Economic conscription is the mechanisms for recruitment of personnel for the armed forces through the use of economic conditions, particularly when geographical areas within a country are neglected in terms of their economic development, leading to a situation where a high proportion of young people consider a career within the armed forces as an attractive career choice; the premise is that if these areas enjoyed favourable conditions, this would not be the case, and that governments using this mechanism know this, and choose not to change the situation.

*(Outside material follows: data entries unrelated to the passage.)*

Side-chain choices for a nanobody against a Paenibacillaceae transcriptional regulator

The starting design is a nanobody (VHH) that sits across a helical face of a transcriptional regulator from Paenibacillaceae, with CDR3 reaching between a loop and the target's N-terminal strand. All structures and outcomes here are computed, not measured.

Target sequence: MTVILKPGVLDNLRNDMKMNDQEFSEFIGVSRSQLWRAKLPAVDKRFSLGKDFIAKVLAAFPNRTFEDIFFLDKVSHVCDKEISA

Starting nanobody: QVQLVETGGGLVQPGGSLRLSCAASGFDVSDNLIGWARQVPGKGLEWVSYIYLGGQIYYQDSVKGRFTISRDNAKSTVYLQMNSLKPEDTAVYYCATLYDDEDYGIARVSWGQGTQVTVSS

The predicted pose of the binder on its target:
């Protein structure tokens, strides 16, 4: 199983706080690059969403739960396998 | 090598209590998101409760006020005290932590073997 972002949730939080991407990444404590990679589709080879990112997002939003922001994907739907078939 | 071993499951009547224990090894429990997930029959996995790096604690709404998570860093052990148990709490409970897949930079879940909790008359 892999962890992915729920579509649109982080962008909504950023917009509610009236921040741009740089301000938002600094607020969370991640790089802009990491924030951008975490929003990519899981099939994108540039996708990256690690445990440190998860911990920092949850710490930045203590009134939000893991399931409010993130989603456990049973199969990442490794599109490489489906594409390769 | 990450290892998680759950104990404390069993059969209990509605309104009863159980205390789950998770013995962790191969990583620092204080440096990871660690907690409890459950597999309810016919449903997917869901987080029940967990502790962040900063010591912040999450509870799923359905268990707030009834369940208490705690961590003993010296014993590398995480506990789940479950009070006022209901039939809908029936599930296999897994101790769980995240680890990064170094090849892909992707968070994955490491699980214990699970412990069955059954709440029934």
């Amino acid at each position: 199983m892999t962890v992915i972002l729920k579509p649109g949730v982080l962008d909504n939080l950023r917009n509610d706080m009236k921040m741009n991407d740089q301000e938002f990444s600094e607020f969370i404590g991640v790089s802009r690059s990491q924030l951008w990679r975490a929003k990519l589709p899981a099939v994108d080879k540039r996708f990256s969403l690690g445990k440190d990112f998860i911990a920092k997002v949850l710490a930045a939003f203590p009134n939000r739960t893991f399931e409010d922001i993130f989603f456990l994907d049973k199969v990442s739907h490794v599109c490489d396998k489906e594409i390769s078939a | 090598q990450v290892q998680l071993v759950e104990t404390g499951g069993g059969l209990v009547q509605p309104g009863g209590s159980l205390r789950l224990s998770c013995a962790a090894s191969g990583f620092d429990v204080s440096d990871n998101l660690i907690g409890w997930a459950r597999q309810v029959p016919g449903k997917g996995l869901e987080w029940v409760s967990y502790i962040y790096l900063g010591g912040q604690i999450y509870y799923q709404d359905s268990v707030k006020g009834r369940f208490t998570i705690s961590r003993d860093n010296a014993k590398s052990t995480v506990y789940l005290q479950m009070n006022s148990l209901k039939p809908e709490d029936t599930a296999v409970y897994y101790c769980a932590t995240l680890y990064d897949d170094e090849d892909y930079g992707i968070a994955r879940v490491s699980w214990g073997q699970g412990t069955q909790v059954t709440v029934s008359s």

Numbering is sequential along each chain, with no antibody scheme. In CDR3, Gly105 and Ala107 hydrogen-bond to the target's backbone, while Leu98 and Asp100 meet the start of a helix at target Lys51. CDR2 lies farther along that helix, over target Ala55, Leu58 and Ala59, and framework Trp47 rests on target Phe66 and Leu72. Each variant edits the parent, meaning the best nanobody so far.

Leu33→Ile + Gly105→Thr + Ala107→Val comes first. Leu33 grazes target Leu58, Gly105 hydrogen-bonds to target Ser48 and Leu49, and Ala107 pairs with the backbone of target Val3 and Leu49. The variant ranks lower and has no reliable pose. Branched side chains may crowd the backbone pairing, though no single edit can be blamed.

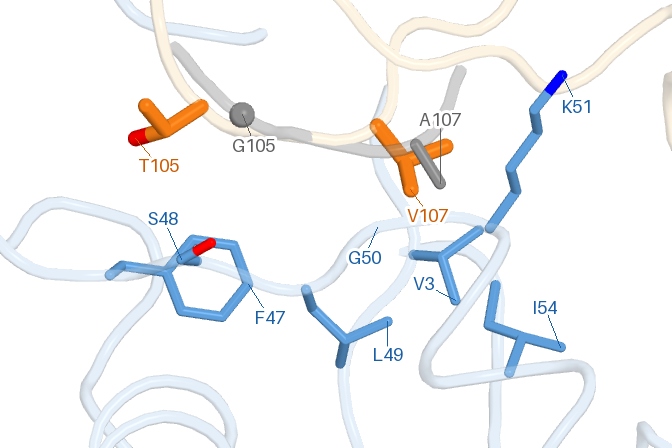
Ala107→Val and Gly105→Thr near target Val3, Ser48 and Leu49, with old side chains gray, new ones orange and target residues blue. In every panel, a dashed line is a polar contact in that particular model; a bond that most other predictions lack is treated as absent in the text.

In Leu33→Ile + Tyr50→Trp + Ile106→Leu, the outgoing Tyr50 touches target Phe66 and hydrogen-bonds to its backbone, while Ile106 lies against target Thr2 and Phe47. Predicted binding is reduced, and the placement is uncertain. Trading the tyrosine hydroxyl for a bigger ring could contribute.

==Claim and counter-claim==
The term is usually used in a pejorative sense, with critics claiming that the government could create conditions where joining the armed forces would not be seen as an attractive career choice, but choose not to in order to avoid resourcing problems for their armed forces. Governments in countries at which the charge of using this method is levelled counter that they are providing work for people who would otherwise not have any.

==Example countries==
Countries which have been described as practising economic conscription include the United States and the United Kingdom. In both cases the armed forces contain sections whose purpose is to recruit new personnel.

===United Kingdom===
In the United Kingdom, these units often recruit through the use of "careers fairs" in areas of high unemployment. In Wales, it has been claimed by Plaid Cymru that "the army is targeting schools in some of the poorest areas of Wales to find new recruits".

===United States===
In the US, teams of staff from these units visit poor neighbourhoods, particularly in southern states and other areas with a high African-American population, promoting membership of the armed forces. In both cases, the financial rewards of joining up are used as a central part of the "sales package" — continued use of these tactics in poor areas proves sufficiently successful in attracting a high level of new recruits.

==History of the term==
The term was in use as early as 1915.